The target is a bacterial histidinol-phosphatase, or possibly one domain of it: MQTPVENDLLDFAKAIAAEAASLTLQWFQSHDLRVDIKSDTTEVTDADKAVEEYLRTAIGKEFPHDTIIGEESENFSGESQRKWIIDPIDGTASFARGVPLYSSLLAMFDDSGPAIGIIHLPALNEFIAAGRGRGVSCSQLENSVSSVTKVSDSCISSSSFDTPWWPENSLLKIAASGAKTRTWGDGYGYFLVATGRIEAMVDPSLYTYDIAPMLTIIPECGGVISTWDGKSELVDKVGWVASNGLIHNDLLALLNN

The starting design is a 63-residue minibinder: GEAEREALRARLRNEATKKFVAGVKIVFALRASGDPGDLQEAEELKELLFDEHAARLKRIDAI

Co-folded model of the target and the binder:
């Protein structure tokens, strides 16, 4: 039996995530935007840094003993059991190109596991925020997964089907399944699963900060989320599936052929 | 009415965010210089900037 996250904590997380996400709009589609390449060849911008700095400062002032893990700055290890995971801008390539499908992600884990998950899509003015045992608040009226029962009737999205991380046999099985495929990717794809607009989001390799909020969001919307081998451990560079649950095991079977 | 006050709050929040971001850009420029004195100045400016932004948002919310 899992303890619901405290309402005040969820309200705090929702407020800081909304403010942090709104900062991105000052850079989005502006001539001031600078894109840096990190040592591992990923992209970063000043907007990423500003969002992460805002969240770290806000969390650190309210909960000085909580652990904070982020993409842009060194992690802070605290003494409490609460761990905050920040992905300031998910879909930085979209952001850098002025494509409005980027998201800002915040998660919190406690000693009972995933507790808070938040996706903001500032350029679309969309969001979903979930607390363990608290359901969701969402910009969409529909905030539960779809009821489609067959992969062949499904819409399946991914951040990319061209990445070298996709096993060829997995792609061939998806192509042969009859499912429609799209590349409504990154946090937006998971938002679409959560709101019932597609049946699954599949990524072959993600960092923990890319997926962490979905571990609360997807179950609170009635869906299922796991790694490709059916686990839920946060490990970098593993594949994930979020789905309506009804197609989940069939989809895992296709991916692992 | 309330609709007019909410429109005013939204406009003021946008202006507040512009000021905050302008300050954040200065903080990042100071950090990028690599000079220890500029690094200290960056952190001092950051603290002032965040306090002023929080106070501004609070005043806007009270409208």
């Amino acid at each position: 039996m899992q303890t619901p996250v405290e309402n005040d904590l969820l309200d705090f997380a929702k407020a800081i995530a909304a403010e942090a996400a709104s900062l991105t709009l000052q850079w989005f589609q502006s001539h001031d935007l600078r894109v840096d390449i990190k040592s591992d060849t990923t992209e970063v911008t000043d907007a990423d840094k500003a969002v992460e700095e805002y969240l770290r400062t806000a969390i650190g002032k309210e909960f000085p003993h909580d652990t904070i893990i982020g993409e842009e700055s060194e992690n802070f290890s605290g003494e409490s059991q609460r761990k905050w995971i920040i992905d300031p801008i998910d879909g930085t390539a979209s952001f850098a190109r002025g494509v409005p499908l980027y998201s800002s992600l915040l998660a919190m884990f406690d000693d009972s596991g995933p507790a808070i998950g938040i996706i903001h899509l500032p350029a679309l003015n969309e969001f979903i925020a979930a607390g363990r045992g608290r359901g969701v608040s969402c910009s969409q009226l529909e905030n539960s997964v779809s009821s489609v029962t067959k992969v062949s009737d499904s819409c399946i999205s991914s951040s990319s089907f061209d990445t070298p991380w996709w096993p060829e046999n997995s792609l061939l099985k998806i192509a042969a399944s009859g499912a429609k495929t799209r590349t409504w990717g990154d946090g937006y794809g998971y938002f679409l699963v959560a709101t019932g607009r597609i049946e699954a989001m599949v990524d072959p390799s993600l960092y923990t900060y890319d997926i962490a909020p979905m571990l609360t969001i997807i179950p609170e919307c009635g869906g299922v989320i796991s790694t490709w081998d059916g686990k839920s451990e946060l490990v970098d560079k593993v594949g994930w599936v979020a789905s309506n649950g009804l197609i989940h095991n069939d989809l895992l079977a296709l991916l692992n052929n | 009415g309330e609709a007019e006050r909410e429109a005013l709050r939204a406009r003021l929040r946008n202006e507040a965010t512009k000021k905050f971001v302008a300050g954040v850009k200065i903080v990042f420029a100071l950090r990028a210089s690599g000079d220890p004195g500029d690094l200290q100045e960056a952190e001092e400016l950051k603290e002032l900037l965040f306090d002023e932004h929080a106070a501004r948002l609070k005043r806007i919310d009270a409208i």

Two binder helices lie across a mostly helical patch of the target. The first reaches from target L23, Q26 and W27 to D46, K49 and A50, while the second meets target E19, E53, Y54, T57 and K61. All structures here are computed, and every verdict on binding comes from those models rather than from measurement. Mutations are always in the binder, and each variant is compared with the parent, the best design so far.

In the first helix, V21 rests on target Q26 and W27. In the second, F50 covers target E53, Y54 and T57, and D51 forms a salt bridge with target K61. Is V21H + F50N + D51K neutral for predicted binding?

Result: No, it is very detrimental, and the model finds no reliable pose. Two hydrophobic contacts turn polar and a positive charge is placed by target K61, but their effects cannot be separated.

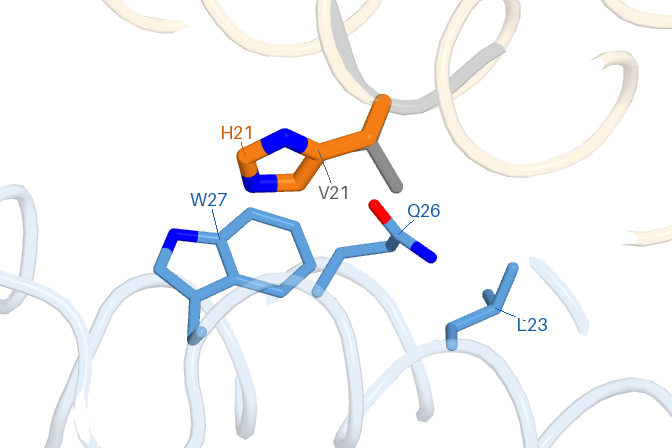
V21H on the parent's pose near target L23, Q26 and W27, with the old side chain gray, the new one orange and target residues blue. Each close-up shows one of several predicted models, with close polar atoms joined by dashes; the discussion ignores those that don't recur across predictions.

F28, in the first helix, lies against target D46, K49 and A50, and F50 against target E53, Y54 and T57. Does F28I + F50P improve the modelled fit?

__Assignment__
Take the preceding listing and transcribe it exactly, skipping the pictures.

__Written response__
The target is a bacterial histidinol-phosphatase, or possibly one domain of it: MQTPVENDLLDFAKAIAAEAASLTLQWFQSHDLRVDIKSDTTEVTDADKAVEEYLRTAIGKEFPHDTIIGEESENFSGESQRKWIIDPIDGTASFARGVPLYSSLLAMFDDSGPAIGIIHLPALNEFIAAGRGRGVSCSQLENSVSSVTKVSDSCISSSSFDTPWWPENSLLKIAASGAKTRTWGDGYGYFLVATGRIEAMVDPSLYTYDIAPMLTIIPECGGVISTWDGKSELVDKVGWVASNGLIHNDLLALLNN

The starting design is a 63-residue minibinder: GEAEREALRARLRNEATKKFVAGVKIVFALRASGDPGDLQEAEELKELLFDEHAARLKRIDAI

Co-folded model of the target and the binder:
């Protein structure tokens, strides 16, 4: 039996995530935007840094003993059991190109596991925020997964089907399944699963900060989320599936052929 | 009415965010210089900037 996250904590997380996400709009589609390449060849911008700095400062002032893990700055290890995971801008390539499908992600884990998950899509003015045992608040009226029962009737999205991380046999099985495929990717794809607009989001390799909020969001919307081998451990560079649950095991079977 | 006050709050929040971001850009420029004195100045400016932004948002919310 899992303890619901405290309402005040969820309200705090929702407020800081909304403010942090709104900062991105000052850079989005502006001539001031600078894109840096990190040592591992990923992209970063000043907007990423500003969002992460805002969240770290806000969390650190309210909960000085909580652990904070982020993409842009060194992690802070605290003494409490609460761990905050920040992905300031998910879909930085979209952001850098002025494509409005980027998201800002915040998660919190406690000693009972995933507790808070938040996706903001500032350029679309969309969001979903979930607390363990608290359901969701969402910009969409529909905030539960779809009821489609067959992969062949499904819409399946991914951040990319061209990445070298996709096993060829997995792609061939998806192509042969009859499912429609799209590349409504990154946090937006998971938002679409959560709101019932597609049946699954599949990524072959993600960092923990890319997926962490979905571990609360997807179950609170009635869906299922796991790694490709059916686990839920946060490990970098593993594949994930979020789905309506009804197609989940069939989809895992296709991916692992 | 309330609709007019909410429109005013939204406009003021946008202006507040512009000021905050302008300050954040200065903080990042100071950090990028690599000079220890500029690094200290960056952190001092950051603290002032965040306090002023929080106070501004609070005043806007009270409208």
């Amino acid at each position: 039996m899992q303890t619901p996250v405290e309402n005040d904590l969820l309200d705090f997380a929702k407020a800081i995530a909304a403010e942090a996400a709104s900062l991105t709009l000052q850079w989005f589609q502006s001539h001031d935007l600078r894109v840096d390449i990190k040592s591992d060849t990923t992209e970063v911008t000043d907007a990423d840094k500003a969002v992460e700095e805002y969240l770290r400062t806000a969390i650190g002032k309210e909960f000085p003993h909580d652990t904070i893990i982020g993409e842009e700055s060194e992690n802070f290890s605290g003494e409490s059991q609460r761990k905050w995971i920040i992905d300031p801008i998910d879909g930085t390539a979209s952001f850098a190109r002025g494509v409005p499908l980027y998201s800002s992600l915040l998660a919190m884990f406690d000693d009972s596991g995933p507790a808070i998950g938040i996706i903001h899509l500032p350029a679309l003015n969309e969001f979903i925020a979930a607390g363990r045992g608290r359901g969701v608040s969402c910009s969409q009226l529909e905030n539960s997964v779809s009821s489609v029962t067959k992969v062949s009737d499904s819409c399946i999205s991914s951040s990319s089907f061209d990445t070298p991380w996709w096993p060829e046999n997995s792609l061939l099985k998806i192509a042969a399944s009859g499912a429609k495929t799209r590349t409504w990717g990154d946090g937006y794809g998971y938002f679409l699963v959560a709101t019932g607009r597609i049946e699954a989001m599949v990524d072959p390799s993600l960092y923990t900060y890319d997926i962490a909020p979905m571990l609360t969001i997807i179950p609170e919307c009635g869906g299922v989320i796991s790694t490709w081998d059916g686990k839920s451990e946060l490990v970098d560079k593993v594949g994930w599936v979020a789905s309506n649950g009804l197609i989940h095991n069939d989809l895992l079977a296709l991916l692992n052929n | 009415g309330e609709a007019e006050r909410e429109a005013l709050r939204a406009r003021l929040r946008n202006e507040a965010t512009k000021k905050f971001v302008a300050g954040v850009k200065i903080v990042f420029a100071l950090r990028a210089s690599g000079d220890p004195g500029d690094l200290q100045e960056a952190e001092e400016l950051k603290e002032l900037l965040f306090d002023e932004h929080a106070a501004r948002l609070k005043r806007i919310d009270a409208i």

Two binder helices lie across a mostly helical patch of the target. The first reaches from target L23, Q26 and W27 to D46, K49 and A50, while the second meets target E19, E53, Y54, T57 and K61. All structures here are computed, and every verdict on binding comes from those models rather than from measurement. Mutations are always in the binder, and each variant is compared with the parent, the best design so far.

In the first helix, V21 rests on target Q26 and W27. In the second, F50 covers target E53, Y54 and T57, and D51 forms a salt bridge with target K61. Is V21H + F50N + D51K neutral for predicted binding?

Result: No, it is very detrimental, and the model finds no reliable pose. Two hydrophobic contacts turn polar and a positive charge is placed by target K61, but their effects cannot be separated.

V21H on the parent's pose near target L23, Q26 and W27, with the old side chain gray, the new one orange and target residues blue. Each close-up shows one of several predicted models, with close polar atoms joined by dashes; the discussion ignores those that don't recur across predictions.

F28, in the first helix, lies against target D46, K49 and A50, and F50 against target E53, Y54 and T57. Does F28I + F50P improve the modelled fit?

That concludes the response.